WHAT TO PRODUCE >>
State only the number of lines below where the word "phosphorylase" is found.

INPUT FOR THIS TASK >>
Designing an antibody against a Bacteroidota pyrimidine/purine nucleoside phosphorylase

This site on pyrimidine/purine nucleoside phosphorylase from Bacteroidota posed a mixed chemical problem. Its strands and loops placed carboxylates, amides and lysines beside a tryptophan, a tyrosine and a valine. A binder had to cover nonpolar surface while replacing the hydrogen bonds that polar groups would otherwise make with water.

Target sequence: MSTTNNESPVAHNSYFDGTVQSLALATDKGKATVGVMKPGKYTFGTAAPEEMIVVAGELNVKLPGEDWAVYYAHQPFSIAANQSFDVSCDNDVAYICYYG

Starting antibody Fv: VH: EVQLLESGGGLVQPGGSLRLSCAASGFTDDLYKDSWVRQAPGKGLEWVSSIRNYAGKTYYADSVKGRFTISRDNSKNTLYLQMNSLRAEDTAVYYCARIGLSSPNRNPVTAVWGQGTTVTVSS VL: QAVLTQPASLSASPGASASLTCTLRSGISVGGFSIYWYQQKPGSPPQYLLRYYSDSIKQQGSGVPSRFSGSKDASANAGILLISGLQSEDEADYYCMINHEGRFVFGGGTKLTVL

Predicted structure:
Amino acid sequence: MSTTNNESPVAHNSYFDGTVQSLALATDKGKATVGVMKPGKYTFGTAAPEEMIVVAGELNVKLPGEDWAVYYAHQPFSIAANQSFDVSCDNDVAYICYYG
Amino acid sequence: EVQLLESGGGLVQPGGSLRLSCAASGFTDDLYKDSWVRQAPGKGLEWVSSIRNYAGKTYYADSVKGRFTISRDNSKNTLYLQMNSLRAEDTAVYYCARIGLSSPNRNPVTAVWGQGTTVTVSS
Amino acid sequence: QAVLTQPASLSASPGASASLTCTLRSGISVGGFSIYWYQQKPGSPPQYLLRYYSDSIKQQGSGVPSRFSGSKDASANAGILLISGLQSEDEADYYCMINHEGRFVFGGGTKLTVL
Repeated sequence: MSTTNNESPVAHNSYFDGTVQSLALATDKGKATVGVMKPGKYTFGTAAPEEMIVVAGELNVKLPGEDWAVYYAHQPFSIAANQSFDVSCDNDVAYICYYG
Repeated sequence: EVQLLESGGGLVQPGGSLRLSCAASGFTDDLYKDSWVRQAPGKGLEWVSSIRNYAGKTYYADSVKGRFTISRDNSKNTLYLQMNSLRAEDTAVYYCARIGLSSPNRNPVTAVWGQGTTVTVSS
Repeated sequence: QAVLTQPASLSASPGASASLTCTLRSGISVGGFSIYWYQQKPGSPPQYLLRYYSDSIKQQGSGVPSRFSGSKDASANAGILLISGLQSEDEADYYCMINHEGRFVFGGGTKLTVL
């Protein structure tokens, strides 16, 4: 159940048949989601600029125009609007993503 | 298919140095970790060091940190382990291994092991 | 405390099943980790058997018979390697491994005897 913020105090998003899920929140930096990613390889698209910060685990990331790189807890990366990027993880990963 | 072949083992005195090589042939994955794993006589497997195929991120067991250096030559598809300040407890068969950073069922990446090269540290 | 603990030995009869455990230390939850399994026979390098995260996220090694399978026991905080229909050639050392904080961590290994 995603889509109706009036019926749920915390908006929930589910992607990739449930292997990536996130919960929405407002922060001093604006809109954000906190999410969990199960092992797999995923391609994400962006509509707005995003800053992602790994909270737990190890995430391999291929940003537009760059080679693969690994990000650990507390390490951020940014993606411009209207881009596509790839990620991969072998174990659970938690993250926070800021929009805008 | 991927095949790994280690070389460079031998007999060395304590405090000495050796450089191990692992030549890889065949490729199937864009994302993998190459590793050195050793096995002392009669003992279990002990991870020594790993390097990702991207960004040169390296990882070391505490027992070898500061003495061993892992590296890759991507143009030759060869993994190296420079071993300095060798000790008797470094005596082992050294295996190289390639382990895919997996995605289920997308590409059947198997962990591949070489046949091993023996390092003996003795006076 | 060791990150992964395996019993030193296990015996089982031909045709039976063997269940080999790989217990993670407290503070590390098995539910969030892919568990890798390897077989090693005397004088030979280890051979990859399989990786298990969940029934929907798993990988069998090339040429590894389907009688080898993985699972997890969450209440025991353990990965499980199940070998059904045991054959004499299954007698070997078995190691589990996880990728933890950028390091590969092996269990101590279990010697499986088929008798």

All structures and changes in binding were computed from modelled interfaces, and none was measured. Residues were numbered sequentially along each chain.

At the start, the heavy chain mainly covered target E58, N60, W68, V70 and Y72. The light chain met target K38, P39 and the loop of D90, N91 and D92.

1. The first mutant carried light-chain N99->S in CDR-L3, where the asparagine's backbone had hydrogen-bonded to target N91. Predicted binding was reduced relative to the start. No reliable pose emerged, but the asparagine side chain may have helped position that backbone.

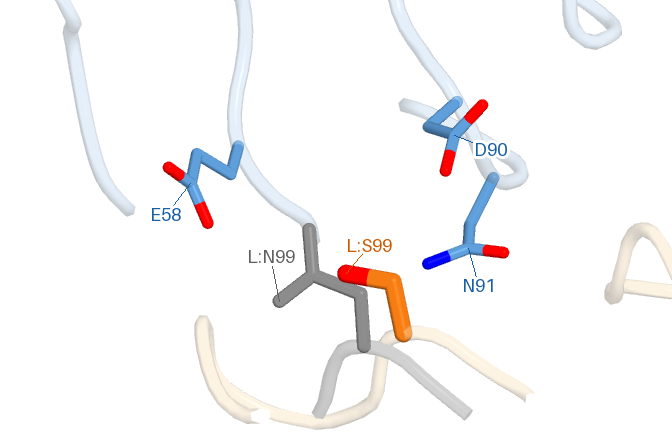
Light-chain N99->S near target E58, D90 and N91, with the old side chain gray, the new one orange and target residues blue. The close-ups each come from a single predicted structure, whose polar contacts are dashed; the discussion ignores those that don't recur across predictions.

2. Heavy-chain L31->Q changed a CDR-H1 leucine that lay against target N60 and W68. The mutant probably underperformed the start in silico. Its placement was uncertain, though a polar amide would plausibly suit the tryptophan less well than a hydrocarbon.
--
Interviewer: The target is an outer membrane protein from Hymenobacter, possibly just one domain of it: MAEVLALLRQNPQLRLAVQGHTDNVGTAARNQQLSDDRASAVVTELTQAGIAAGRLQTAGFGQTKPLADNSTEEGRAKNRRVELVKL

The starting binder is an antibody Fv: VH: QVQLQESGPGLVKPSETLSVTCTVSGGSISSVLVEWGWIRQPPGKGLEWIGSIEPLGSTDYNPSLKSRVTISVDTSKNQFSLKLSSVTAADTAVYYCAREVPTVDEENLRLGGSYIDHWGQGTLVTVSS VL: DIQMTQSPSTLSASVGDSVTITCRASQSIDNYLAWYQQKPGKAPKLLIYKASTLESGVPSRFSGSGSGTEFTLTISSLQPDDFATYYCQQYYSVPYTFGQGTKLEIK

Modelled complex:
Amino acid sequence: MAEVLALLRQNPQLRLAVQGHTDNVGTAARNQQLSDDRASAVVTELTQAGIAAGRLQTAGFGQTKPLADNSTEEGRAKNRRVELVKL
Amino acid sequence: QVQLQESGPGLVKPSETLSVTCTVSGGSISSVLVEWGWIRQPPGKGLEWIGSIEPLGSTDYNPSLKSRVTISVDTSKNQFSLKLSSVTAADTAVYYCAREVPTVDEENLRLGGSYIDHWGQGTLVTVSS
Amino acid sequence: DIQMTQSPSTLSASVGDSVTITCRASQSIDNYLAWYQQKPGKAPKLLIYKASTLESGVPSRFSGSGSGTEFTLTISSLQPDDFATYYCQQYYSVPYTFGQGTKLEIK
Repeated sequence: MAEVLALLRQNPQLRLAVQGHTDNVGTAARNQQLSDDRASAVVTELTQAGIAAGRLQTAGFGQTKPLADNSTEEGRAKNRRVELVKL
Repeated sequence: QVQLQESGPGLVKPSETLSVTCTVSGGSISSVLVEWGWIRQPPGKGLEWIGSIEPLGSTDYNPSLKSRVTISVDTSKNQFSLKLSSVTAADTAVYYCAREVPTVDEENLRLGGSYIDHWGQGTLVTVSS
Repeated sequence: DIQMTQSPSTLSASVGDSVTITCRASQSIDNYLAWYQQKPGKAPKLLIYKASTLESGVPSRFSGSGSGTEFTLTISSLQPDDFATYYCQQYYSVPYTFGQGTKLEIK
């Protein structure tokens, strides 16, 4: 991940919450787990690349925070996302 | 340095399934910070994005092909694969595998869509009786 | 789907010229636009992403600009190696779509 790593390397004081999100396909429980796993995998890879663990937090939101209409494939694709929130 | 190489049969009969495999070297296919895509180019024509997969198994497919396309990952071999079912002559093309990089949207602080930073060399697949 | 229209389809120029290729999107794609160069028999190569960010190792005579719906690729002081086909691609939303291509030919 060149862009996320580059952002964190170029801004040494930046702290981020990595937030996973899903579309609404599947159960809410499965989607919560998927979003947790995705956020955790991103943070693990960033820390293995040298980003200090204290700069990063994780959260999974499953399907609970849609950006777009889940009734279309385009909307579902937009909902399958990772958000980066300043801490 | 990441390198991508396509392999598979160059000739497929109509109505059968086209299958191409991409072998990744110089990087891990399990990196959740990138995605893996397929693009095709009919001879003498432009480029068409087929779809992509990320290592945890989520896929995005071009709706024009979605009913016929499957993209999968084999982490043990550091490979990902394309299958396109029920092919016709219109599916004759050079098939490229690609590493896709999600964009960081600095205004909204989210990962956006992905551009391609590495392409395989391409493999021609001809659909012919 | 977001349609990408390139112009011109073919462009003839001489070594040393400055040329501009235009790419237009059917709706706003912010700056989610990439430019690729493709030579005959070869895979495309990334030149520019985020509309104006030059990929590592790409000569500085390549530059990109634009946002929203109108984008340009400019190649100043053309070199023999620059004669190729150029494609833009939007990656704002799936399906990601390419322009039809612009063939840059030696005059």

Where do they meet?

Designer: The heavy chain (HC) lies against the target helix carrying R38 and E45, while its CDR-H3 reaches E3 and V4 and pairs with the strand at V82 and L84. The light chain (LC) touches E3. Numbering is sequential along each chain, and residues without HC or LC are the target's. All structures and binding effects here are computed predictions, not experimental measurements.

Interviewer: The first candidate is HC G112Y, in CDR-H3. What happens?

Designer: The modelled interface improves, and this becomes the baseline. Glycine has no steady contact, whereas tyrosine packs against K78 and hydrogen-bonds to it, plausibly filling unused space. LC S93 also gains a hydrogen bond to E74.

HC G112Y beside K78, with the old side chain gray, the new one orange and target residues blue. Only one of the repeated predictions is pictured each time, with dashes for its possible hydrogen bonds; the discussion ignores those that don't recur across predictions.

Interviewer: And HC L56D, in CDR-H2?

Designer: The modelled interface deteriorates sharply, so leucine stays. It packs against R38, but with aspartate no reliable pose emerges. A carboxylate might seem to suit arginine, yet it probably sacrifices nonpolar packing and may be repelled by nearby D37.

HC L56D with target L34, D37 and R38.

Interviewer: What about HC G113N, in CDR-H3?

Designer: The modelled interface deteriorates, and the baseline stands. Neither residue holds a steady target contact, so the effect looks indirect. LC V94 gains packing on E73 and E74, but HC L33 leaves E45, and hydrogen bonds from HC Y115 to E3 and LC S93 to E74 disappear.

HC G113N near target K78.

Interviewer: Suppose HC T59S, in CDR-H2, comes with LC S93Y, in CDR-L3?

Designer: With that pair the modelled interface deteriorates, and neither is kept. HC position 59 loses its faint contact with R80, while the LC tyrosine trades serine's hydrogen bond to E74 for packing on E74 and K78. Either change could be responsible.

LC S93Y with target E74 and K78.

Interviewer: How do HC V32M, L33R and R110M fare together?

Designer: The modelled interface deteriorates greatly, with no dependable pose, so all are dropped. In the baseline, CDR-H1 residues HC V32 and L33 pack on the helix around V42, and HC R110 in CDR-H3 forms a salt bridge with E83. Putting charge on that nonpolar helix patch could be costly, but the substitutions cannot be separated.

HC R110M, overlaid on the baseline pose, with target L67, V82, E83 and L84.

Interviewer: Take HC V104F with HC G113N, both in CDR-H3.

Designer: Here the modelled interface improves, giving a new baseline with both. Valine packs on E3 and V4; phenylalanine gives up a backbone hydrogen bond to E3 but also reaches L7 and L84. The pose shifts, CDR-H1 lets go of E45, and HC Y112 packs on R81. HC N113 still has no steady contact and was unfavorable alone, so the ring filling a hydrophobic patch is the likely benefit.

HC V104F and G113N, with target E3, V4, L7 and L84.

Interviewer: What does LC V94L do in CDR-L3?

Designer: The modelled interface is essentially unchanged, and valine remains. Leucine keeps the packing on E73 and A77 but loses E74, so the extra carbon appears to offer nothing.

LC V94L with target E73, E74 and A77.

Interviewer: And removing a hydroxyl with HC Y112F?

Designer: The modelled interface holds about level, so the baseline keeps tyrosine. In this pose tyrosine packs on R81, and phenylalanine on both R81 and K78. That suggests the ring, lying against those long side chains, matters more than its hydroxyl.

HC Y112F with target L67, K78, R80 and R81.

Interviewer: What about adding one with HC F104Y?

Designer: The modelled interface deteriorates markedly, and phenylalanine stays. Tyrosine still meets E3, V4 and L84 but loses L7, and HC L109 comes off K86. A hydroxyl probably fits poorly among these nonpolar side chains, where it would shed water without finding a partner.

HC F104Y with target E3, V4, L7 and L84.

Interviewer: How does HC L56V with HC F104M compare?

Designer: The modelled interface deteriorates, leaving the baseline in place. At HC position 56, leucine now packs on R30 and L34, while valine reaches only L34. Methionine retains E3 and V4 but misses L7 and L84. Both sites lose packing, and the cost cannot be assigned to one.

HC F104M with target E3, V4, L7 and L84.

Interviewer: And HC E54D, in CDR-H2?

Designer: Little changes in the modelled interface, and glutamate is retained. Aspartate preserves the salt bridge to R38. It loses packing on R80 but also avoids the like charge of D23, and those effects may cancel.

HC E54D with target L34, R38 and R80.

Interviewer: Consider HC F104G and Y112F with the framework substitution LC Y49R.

ANSWER BOX >>
2